Hepatitis B virus X protein counteracts high mobility group box 1 protein-mediated epigenetic silencing of covalently closed circular DNA

• Published in: PLoS pathogens Vol. 18; no. 6; p. e1010576
• Main Authors: Kim, Elena S, Zhou, Jun, Zhang, Hu, Marchetti, Alexander, van de Klundert, Maarten, Cai, Dawei, Yu, Xiaoyang, Mitra, Bidisha, Liu, Yuanjie, Wang, Mu, Protzer, Ulrike, Guo, Haitao
• Format: Journal Article
• Language: English
• Published: United States Public Library of Science 01.06.2022; Public Library of Science (PLoS)
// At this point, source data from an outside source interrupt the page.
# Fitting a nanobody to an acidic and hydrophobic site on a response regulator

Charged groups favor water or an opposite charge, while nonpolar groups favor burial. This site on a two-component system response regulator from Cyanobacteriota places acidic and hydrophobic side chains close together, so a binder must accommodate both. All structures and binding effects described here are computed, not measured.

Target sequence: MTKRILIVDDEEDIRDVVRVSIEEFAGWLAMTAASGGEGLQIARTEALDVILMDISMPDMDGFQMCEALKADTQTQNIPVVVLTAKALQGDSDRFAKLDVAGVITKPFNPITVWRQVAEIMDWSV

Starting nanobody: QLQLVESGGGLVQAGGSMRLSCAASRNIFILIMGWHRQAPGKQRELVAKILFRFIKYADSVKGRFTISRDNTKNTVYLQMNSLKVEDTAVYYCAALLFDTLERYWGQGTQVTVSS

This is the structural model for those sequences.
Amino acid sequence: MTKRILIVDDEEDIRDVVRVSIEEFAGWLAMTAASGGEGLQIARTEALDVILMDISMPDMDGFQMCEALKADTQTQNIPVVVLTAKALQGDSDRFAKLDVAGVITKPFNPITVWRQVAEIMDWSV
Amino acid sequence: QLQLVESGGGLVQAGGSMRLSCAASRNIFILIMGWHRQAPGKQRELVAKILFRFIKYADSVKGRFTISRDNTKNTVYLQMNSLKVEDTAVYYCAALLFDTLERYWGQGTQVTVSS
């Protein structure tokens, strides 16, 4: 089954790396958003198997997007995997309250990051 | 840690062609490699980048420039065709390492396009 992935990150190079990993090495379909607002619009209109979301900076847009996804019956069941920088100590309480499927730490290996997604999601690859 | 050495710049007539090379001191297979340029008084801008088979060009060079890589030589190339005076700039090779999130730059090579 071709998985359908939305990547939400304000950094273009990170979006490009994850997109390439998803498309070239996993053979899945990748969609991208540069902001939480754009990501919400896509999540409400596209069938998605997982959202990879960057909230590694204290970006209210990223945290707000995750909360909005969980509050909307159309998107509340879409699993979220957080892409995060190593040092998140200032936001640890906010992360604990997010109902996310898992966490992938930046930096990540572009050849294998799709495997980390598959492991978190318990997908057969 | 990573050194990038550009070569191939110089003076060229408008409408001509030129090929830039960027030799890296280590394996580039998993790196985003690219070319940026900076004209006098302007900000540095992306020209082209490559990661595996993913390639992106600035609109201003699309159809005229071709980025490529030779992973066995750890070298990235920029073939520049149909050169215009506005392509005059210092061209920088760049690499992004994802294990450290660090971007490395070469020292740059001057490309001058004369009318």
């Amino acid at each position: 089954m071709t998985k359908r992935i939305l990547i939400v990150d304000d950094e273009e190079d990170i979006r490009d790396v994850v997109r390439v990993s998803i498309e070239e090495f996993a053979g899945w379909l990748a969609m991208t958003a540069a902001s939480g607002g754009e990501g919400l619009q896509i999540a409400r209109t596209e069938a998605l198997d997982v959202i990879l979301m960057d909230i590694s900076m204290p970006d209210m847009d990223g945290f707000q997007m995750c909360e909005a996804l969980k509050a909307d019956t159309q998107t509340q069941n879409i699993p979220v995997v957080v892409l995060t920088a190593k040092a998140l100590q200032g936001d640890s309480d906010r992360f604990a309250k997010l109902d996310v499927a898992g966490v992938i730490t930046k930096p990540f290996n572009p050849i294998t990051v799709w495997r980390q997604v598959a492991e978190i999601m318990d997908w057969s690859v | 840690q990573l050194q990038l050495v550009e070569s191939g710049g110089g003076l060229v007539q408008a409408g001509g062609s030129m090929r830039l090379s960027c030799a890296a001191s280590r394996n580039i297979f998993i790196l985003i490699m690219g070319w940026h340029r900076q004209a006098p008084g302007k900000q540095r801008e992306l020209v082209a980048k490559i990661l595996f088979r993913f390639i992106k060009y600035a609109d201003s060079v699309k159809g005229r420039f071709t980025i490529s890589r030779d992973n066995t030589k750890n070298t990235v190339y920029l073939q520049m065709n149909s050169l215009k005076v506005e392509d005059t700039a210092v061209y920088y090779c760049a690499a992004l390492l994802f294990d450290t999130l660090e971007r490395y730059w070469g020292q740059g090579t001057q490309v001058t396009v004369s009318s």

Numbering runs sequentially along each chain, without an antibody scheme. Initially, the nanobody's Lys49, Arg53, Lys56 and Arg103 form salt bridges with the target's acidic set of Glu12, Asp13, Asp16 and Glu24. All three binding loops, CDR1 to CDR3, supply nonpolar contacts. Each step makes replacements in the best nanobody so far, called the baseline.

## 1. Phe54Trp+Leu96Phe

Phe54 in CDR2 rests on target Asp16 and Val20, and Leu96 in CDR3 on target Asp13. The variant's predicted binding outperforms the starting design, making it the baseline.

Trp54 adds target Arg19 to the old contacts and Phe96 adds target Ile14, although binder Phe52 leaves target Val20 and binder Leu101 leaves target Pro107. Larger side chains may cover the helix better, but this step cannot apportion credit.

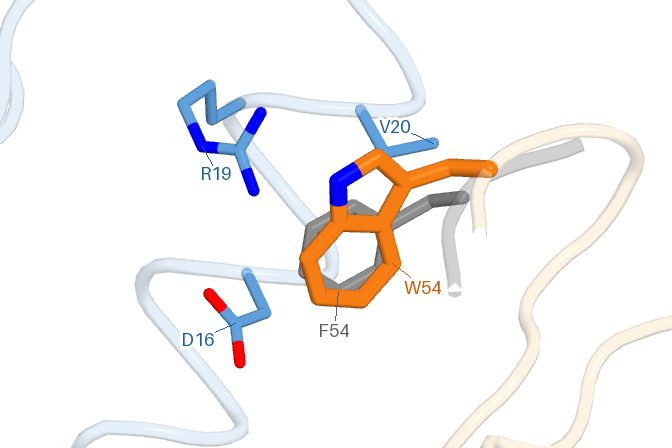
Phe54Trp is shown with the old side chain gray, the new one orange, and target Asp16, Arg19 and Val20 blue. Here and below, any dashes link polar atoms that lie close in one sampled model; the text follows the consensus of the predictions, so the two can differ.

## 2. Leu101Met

• Subjects: Biology and life sciences; Cell lines; Chromatin; Circular DNA; Cloning; Deoxyribonucleic acid; DNA; DNA viruses; DNA, Circular - genetics; DNA, Circular - metabolism; DNA, Viral - genetics; DNA, Viral - metabolism; DNA-binding protein; Epigenesis, Genetic; Epigenetics; Gene expression; Gene regulation; Genomes; Hep G2 Cells; Hepatitis; Hepatitis B; Hepatitis B e antigen; Hepatitis B virus - metabolism; High mobility group proteins; Histones; Histones - metabolism; HMGB1 protein; HMGB1 Protein - genetics; Humans; Immunoprecipitation; Infections; Liver; Markers; Medicine and health sciences; Mobility; Plasmids; Proteins; Proteomics; Signal transduction; Trans-Activators; Transcription activation; Transcription Factors - metabolism; Viral Regulatory and Accessory Proteins; Virus Replication - genetics; Viruses
• ISSN: 1553-7374; 1553-7366; 1553-7374
• DOI: 10.1371/journal.ppat.1010576

Hepatitis B virus (HBV) covalently closed circular DNA (cccDNA), serving as the viral persistence form and transcription template of HBV infection, hijacks host histone and non-histone proteins to form a minichromosome and utilizes posttranslational modifications (PTMs) "histone code" for its transcriptional regulation. HBV X protein (HBx) is known as a cccDNA transcription activator. In this study we established a dual system of the inducible reporter cell lines modelling infection with wildtype (wt) and HBx-null HBV, both secreting HA-tagged HBeAg as a semi-quantitative marker for cccDNA transcription. The cccDNA-bound histone PTM profiling of wt and HBx-null systems, using chromatin immunoprecipitation coupled with quantitative PCR (ChIP-qPCR), confirmed that HBx is essential for maintenance of cccDNA at transcriptionally active state, characterized by active histone PTM markers. Differential proteomics analysis of cccDNA minichromosome established in wt and HBx-null HBV cell lines revealed group-specific hits. One of the hits in HBx-deficient condition was a non-histone host DNA-binding protein high mobility group box 1 (HMGB1). Its elevated association to HBx-null cccDNA was validated by ChIP-qPCR assay in both the HBV stable cell lines and infection systems in vitro. Furthermore, experimental downregulation of HMGB1 in HBx-null HBV inducible and infection models resulted in transcriptional re-activation of the cccDNA minichromosome, accompanied by a switch of the cccDNA-associated histones to euchromatic state with activating histone PTMs landscape and subsequent upregulation of cccDNA transcription. Mechanistically, HBx interacts with HMGB1 and prevents its binding to cccDNA without affecting the steady state level of HMGB1. Taken together, our results suggest that HMGB1 is a novel host restriction factor of HBV cccDNA with epigenetic silencing mechanism, which can be counteracted by viral transcription activator HBx.